Des progrès restent à faire. Les collectivités et établissements publics du Lot n’ont pas tous le réflexe de communiquer le résultat de leur marché pour alimenter l’Observatoire des marchés publics du BTP créé en 2014 à l’initiative des syndicats professionnels d’architectes, d’artisans, d’entreprises du secteur associés aux chambres consulaires. Les chiffres révèlent aussi une situation contrastée. Globalement, en 2015, 72 % des 265 lots analysés et 58 % des montants ont été remportés par une entreprise lotoise : soit 9,6 millions d’euros sur 17,7 millions mis en marché. Mais la création de l’observatoire et du Club des acheteurs publics, précédée en 2013 par l’adoption d’une charte de détection et de traitement des offres anormalement basses dans les marchés publics, est un grand progrès. « Ces outils amènent l’ensemble des acteurs de l’acte de construire autour de la même table. Cela crée du lien. Cela permet d’inciter les maîtres d’ouvrage à la vertu », estime Matthieu Belcour, représentant de l’ordre des architectes dans le Lot.
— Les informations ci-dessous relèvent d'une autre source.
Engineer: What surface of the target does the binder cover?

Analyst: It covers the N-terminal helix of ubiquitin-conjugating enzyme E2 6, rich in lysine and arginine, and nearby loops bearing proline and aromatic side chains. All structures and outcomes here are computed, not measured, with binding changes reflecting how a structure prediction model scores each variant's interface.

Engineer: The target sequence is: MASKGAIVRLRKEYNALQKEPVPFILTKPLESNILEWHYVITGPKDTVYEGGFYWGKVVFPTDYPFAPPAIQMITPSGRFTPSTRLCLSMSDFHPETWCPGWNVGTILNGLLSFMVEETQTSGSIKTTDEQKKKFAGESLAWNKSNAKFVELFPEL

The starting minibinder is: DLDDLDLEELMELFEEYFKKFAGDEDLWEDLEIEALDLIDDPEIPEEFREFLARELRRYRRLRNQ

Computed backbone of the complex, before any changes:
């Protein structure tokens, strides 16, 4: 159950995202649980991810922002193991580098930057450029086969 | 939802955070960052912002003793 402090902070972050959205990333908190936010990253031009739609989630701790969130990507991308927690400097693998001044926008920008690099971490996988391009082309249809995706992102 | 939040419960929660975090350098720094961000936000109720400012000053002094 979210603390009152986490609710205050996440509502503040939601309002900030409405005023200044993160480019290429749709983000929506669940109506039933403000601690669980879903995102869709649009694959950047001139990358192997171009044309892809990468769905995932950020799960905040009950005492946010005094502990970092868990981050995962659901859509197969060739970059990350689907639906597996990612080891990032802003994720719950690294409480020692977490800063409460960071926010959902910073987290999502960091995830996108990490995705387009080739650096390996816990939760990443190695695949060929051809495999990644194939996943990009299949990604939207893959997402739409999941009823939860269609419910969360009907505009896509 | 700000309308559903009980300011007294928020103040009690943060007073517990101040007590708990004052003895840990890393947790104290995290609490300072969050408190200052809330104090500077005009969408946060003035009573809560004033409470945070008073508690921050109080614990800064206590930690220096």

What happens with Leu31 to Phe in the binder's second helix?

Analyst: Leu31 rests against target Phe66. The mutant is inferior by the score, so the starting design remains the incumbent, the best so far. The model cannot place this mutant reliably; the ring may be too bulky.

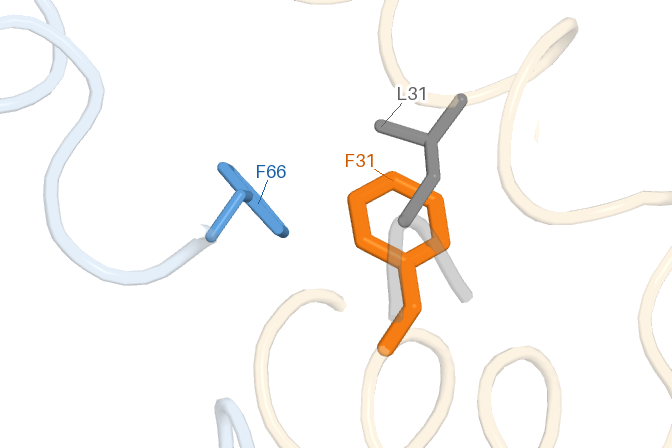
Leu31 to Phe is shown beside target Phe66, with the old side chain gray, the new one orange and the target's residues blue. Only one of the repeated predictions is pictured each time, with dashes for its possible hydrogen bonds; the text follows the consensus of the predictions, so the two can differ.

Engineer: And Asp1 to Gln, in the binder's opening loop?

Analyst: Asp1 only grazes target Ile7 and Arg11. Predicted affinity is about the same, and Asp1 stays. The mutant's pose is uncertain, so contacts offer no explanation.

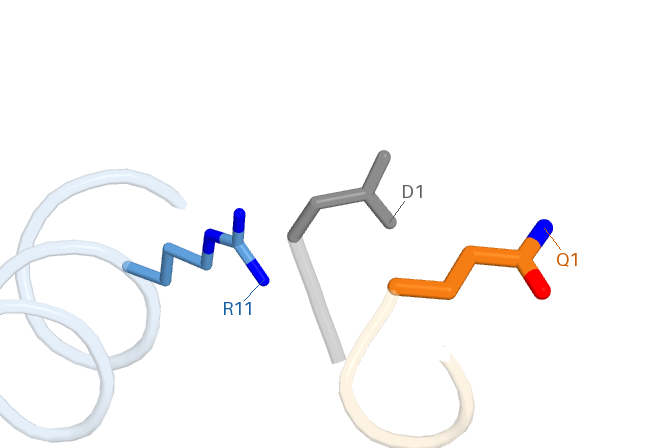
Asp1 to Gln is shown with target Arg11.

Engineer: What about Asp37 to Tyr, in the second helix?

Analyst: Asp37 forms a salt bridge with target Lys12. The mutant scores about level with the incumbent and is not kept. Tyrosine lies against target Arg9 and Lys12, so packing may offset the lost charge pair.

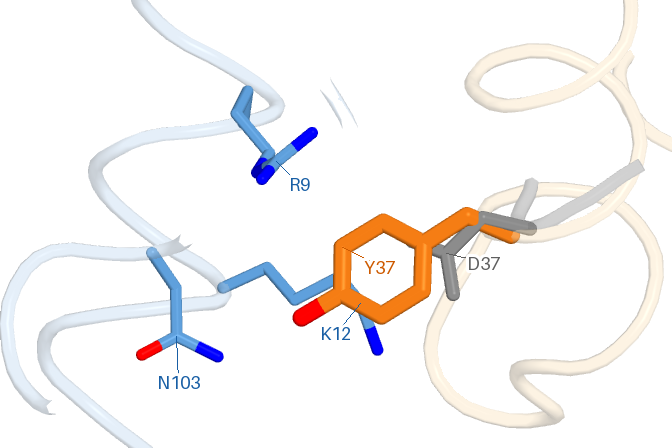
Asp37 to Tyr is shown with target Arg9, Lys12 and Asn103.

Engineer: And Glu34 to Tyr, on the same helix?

Rencontres avec les TPE-PME. En parallèle, le conseil départemental du Lot poursuit la démarche de sensibilisation de ses agents et des TPE-PME pour faciliter l’accès à ses marchés. Après un guide de la commande publique organisé en quatre chapitres (seuils et procédures, développement durable, négociation, méthodes d’analyse), il vient d’en sortir un nouveau sur l’insertion de clauses sociales dans ses marchés publics. A ce jour, cinq opérations sont concernées par ces clauses pour un volume de 4 000 heures minimum.
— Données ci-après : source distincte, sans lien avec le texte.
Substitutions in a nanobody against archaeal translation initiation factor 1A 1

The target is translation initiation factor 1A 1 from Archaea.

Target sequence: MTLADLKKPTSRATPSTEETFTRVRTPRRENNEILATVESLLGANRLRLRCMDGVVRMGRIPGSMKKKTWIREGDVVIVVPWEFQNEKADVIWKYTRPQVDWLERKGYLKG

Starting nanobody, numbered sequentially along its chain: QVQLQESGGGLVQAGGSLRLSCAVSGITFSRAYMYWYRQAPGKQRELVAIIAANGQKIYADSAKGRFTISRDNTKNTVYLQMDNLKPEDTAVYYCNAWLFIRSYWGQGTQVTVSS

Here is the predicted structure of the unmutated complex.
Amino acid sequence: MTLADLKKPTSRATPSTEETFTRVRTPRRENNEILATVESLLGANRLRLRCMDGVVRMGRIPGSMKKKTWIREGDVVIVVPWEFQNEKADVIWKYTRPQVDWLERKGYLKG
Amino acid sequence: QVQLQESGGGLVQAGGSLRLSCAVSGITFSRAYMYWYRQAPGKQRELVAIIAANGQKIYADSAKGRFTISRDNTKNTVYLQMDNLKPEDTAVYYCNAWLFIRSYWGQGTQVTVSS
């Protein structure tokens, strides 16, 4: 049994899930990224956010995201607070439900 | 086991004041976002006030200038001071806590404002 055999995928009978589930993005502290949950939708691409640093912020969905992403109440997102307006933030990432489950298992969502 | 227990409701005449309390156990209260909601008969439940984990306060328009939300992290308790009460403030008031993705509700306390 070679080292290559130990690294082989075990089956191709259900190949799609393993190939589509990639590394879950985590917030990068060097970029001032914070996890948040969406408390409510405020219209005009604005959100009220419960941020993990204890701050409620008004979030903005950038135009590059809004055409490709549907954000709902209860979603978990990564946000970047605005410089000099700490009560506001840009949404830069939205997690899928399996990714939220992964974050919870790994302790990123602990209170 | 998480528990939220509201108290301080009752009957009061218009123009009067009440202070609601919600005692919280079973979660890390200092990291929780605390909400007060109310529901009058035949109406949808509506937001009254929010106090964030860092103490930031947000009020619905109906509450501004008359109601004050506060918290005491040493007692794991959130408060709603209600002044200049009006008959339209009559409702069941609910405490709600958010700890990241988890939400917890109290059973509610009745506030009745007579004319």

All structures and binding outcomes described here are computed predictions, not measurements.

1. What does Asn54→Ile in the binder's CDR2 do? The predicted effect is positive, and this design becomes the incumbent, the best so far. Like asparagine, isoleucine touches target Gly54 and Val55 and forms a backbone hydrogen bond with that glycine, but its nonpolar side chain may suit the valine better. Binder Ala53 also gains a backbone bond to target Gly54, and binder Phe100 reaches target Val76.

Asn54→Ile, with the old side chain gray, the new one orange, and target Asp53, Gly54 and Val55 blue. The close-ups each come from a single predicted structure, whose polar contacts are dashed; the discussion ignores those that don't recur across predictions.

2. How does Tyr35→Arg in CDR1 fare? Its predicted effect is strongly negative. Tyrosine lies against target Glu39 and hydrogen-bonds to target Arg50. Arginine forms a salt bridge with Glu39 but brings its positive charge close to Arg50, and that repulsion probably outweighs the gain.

Il réfléchit aussi à l’organisation de nouvelles rencontres sur le terrain avec les TPE-PME pour présenter son programme d’investissement et expliquer comment répondre à une consultation : « Nous mettons l’accent sur le mémoire technique, pièce essentielle du dossier de consultation, et présentons nos mesures de simplification existantes : formalisme plus ou moins allégé selon les procédures, négociation facilitée en matière de travaux permettant de rattraper des offres irrégulières, signature obligatoire du seul acte d’engagement… », détaille Laurence Serny, chef du service Commande publique et Conseil juridique au CD46.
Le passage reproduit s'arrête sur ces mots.